Домна Платоновна горько-прегорько заплакала.

– Курьерша одна моя знакомая, – начала она, утираючи слезы, – жила в Лопатине доме, на Невском, и пристал к ней этот пленный турка Испулатка. Она за него меня и просит: «Домна Платоновна! определи, – говорит, – хоть ты его, черта, к какому-нибудь месту!» – «Куда ж, – думаю, – турку определить? Кроме как куда-нибудь арапом, никуда его не определишь» – и нашла я ему арапскую должность. Нашла, и прихожу, и говорю: «Так и так, – говорю, – иди и определяйся».

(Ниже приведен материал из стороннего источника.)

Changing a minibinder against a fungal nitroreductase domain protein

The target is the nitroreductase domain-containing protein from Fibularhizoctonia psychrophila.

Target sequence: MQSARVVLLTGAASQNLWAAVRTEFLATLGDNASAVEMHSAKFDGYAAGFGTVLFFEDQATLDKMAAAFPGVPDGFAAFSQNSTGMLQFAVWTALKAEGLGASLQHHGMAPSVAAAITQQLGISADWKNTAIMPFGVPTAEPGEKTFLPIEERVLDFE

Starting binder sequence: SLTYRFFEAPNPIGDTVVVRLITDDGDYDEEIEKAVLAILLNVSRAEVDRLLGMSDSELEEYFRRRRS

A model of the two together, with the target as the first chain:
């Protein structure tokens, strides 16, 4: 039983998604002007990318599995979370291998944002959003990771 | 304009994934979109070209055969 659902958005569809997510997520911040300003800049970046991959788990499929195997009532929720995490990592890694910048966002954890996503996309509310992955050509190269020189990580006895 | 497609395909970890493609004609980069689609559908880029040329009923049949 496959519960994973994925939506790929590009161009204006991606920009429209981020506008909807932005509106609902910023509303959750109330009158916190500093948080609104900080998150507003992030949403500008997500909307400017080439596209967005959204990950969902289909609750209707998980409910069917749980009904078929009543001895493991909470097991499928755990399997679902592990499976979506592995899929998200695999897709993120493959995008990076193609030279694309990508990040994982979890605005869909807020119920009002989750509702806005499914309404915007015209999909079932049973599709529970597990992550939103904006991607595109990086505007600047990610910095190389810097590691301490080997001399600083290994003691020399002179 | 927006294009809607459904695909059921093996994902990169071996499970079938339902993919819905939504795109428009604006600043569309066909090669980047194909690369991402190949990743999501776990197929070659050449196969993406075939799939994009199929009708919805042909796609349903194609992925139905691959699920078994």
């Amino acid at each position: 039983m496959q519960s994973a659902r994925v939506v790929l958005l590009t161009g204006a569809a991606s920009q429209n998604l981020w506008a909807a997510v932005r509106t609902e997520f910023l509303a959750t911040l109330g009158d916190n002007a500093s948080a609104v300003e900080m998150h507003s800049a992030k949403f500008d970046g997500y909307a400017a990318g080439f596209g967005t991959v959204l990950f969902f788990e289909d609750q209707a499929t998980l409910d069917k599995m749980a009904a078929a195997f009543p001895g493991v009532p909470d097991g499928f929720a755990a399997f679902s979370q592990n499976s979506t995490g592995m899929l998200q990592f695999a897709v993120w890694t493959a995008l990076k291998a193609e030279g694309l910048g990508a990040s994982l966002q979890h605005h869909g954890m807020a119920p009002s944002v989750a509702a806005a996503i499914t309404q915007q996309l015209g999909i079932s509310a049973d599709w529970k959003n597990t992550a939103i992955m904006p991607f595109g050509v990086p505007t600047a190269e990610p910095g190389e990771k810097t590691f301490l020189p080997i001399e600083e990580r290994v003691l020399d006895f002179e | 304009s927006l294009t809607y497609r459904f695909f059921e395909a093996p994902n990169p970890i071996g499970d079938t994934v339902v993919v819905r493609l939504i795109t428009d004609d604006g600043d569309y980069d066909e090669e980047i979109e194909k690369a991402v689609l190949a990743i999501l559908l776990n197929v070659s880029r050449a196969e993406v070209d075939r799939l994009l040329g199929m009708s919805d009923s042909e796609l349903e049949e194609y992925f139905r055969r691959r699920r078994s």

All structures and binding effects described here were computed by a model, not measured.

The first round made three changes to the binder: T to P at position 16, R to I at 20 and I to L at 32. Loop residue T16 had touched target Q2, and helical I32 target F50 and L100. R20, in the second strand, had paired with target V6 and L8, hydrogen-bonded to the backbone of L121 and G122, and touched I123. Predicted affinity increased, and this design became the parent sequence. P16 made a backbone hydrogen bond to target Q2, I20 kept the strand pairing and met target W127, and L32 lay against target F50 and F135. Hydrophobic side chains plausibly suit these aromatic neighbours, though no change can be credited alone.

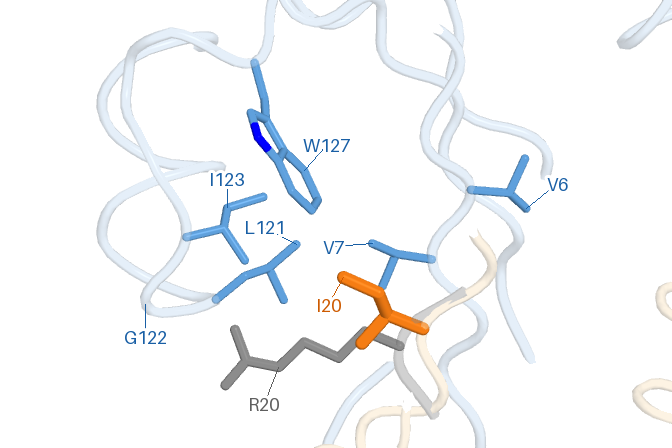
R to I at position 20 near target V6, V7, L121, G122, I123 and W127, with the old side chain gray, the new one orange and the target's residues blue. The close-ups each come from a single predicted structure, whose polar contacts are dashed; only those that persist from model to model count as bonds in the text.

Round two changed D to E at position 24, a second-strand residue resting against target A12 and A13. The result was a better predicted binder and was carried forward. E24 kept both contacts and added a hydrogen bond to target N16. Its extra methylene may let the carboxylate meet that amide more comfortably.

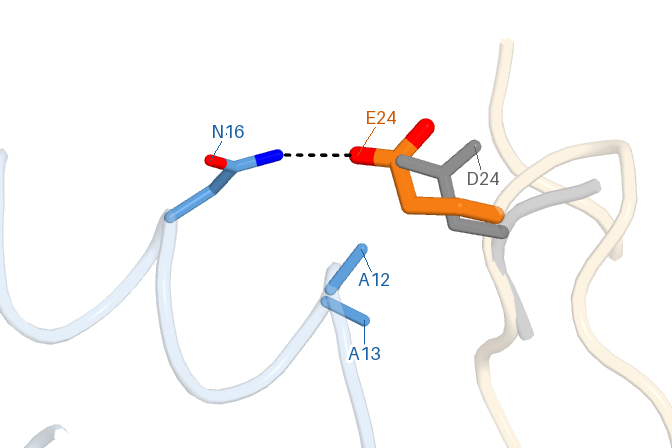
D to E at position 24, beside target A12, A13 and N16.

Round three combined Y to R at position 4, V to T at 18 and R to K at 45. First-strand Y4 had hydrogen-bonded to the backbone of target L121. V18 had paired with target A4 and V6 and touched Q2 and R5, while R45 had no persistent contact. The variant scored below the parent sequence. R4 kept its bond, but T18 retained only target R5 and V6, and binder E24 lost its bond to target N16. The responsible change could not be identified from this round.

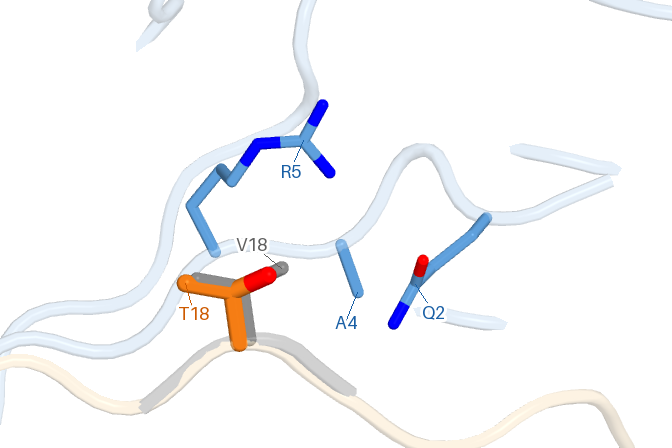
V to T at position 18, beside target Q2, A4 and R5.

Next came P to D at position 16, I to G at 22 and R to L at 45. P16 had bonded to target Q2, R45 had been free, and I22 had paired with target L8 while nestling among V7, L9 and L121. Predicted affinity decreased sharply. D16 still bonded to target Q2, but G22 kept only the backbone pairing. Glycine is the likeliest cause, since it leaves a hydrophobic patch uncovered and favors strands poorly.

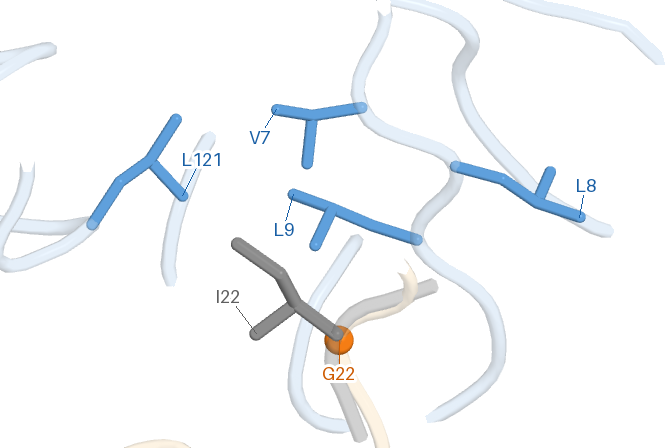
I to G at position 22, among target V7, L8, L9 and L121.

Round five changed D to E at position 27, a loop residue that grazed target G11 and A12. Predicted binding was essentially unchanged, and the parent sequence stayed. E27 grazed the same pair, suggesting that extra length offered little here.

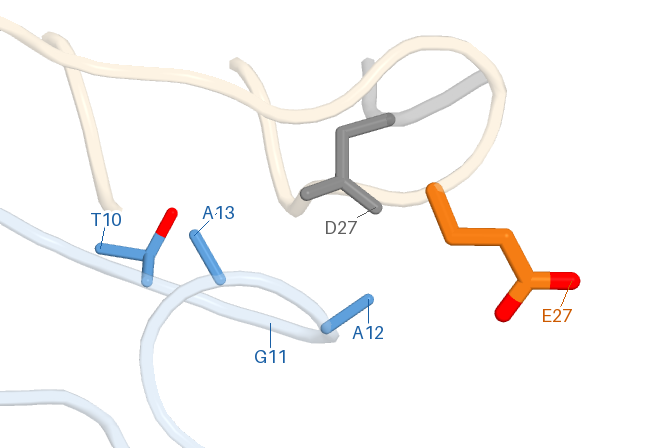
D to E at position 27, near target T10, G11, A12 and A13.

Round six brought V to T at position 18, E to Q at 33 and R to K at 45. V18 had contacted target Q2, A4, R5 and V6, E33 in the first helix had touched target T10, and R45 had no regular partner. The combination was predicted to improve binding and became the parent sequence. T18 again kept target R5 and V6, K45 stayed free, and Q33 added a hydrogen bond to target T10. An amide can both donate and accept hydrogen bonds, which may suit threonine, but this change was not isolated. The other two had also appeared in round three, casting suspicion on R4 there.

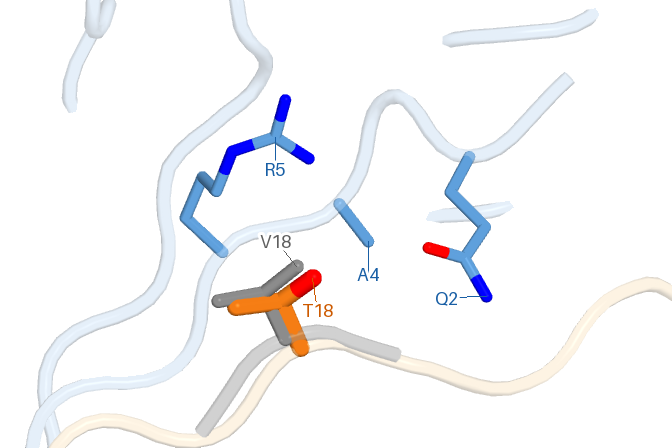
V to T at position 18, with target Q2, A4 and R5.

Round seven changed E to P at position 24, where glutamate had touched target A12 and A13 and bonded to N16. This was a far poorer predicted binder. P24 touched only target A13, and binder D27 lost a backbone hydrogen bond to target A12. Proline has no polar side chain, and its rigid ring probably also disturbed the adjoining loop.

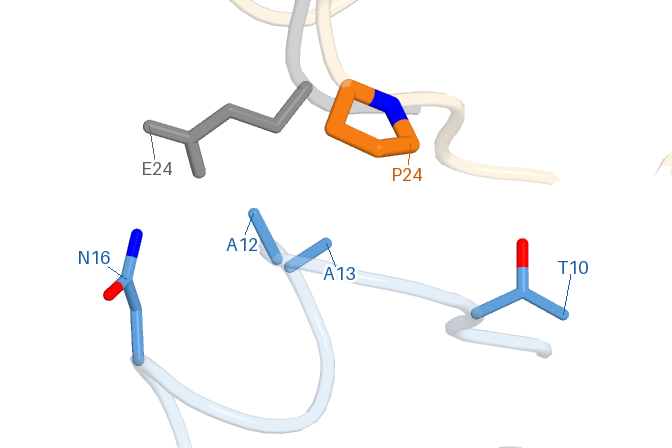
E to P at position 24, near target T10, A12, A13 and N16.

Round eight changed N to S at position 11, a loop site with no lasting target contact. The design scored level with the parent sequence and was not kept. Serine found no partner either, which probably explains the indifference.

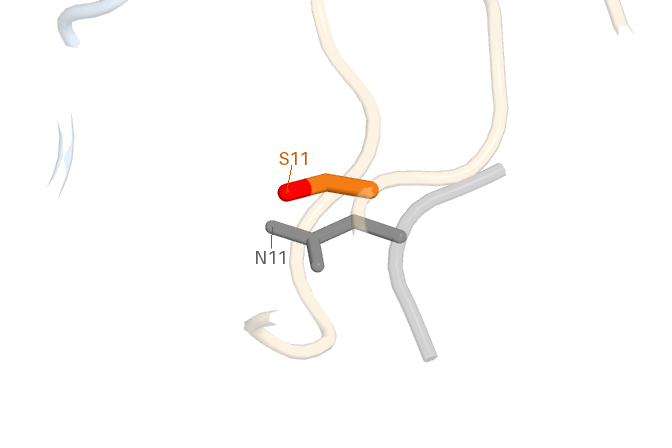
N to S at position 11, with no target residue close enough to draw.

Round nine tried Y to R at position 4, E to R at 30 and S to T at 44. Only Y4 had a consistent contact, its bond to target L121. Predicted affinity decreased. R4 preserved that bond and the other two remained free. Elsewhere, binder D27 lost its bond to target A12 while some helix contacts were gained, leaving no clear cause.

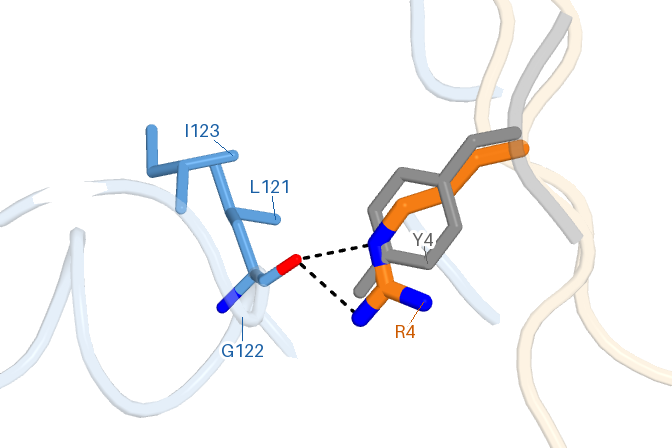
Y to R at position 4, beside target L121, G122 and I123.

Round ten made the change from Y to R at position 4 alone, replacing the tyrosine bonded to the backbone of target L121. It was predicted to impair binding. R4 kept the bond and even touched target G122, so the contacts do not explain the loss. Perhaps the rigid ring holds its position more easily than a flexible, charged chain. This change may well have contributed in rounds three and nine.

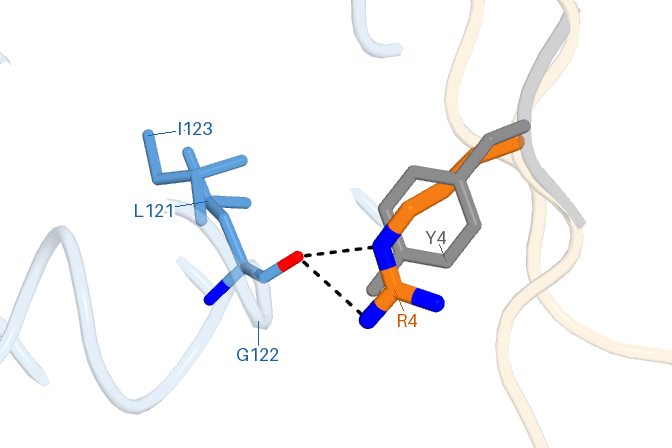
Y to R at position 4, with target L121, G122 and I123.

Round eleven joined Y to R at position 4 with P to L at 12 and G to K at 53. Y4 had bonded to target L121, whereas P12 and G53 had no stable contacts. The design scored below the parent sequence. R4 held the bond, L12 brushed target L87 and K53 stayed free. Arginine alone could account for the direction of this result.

Тут они и затеяли могарычи пить, потому что он уже своей поганой веры избавился, крестился и мог вино пить.

«Не хочу я, – говорю, – ничего», ну, только, однако, выпила. Этакой уж у меня характер глупый, что всегда я попервоначалу скажу «нет», а потом выпью. Так и тут: выпила и осатанела, и у нее, у этой курьерши, легла с нею на постели.

– Ну-с?

– Ну, вот тебе и все, а нынче зашиваюсь.

– Как зашиваетесь?

– А так, что если где уж придется неминуючи ночевать, то я совсем с ногами, вроде как в мешок, и зашиваюсь. И даже так тебе скажу, что и совсем на сон свой подлый не надеясь, я даже и постоянно нынче на ночь зашиваюсь.

Домна Платоновна тяжело вздохнула и опустила свою скорбную голову.

– Вот тебе уж, кажется, и знаю петербургские обстоятельства, а однако что над собой допустила! – произнесла она после долгого раздумья, простилась и пошла к себе на Знаменскую.

Глава седьмая

Через несколько лет привелось мне свезти в одну из временных тифозных больниц одного бедняка. Сложив его на койку, я искал, кому бы его препоручить хоть на малейшую ласку и внимание.

– Старшуй, – говорят.

– Ну, попросите, – прошу, – старшэю.

Входит женщина с отцветшим лицом и отвисшими мешками щек у челюстей.

– Чем, – говорит, – батюшка, служить прикажете?

– Матушка, – восклицаю, – Домна Платоновна?

– Я, сударь, я.

– Как вы здесь?

– Бог так велел.

– Поберегите, – прошу, – моего больного.

– Как своего родного поберегу.

– Что ж ваша торговля?

– А вот моя торговля: землю продать, да небо купить. Решилась я, друг мой, своей торговли. Зайди, – шепчет, – ко мне.

Я зашел. Каморочка сырая, ни мебели, ни шторки, только койка да столик с самоваром и сундучок крашеный.

– Будем, – говорит, – чай пить.

– Нет, – отвечаю, – покорно вас благодарю, некогда.

– Ну так заходи когда другим разом. Я тебе рада, потому я разбита, друг мой, в последняя разбита.

– Что же с вами такое случилось?

– Уста мои этого рассказать не могут, и сердцу моему очень больно, и сделай милость, ты меня не спрашивай.

– И отчего, – говорю, – вы это так вдруг осунулись?